WHAT TO PRODUCE
Once the line containing "Close-up of p.Leu13Phe, with" is found, please set it down along with each following line, exactly, to the end of the material.

SUPPLIED RECORDS
-=-=-=-=-

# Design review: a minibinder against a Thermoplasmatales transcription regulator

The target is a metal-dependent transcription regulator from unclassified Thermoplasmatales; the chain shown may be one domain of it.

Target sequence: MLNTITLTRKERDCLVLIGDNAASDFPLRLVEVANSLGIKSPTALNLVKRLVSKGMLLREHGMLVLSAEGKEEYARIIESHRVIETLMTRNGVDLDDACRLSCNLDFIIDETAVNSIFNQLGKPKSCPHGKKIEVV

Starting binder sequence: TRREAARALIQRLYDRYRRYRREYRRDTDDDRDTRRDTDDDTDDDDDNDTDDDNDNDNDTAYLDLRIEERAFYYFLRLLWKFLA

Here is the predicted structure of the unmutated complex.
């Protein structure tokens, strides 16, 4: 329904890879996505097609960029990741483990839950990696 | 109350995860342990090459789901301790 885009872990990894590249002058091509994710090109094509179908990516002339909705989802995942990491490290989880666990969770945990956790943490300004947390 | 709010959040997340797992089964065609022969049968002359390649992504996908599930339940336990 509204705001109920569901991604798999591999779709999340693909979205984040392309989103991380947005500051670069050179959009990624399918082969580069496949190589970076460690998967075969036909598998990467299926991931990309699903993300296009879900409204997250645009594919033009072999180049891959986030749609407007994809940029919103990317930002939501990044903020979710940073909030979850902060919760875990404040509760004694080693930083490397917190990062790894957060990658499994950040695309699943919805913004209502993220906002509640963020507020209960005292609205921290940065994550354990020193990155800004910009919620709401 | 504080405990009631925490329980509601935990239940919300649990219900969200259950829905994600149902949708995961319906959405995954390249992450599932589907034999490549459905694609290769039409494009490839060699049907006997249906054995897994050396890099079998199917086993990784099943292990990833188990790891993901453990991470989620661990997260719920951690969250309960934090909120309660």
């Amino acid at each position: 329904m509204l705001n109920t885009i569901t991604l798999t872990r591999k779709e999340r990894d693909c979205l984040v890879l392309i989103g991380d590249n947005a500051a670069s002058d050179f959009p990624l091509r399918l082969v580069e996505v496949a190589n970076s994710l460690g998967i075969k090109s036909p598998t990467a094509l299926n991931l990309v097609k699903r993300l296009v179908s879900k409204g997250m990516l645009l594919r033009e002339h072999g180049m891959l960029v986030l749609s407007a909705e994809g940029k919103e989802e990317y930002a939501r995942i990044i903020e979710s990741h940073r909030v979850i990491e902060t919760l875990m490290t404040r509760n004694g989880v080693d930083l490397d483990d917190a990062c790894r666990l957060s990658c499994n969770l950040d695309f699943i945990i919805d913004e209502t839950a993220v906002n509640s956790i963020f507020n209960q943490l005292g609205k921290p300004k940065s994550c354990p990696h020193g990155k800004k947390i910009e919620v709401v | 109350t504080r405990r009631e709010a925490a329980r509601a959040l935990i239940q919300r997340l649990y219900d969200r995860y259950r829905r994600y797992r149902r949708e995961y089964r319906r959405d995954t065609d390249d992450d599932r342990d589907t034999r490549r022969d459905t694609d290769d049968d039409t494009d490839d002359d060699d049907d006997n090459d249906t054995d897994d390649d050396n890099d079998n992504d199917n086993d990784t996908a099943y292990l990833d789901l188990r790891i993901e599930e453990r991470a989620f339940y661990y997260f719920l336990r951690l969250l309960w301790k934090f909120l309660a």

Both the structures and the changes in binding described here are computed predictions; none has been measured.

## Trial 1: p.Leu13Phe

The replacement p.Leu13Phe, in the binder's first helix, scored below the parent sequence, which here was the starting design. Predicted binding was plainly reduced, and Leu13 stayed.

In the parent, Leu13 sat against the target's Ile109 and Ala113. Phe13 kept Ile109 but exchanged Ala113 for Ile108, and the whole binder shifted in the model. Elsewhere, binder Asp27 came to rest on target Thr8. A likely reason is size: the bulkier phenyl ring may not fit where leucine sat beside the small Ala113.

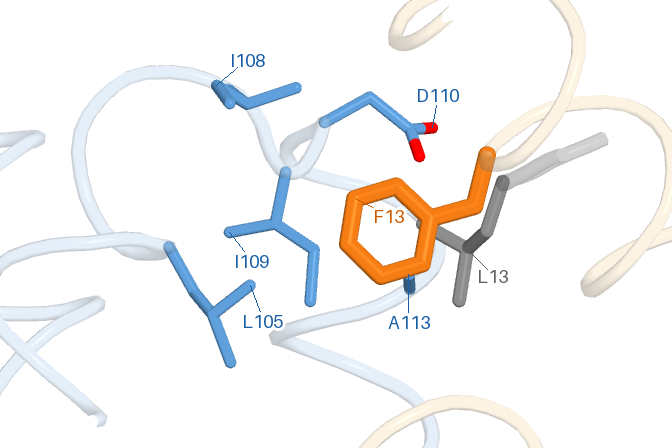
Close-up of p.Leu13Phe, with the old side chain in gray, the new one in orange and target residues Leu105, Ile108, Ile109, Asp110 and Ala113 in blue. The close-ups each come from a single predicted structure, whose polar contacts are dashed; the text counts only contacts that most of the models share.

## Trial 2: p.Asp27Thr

-=-=-=-=-

TASK RESULT
Close-up of p.Leu13Phe, with the old side chain in gray, the new one in orange and target residues Leu105, Ile108, Ile109, Asp110 and Ala113 in blue. The close-ups each come from a single predicted structure, whose polar contacts are dashed; the text counts only contacts that most of the models share.

## Trial 2: p.Asp27Thr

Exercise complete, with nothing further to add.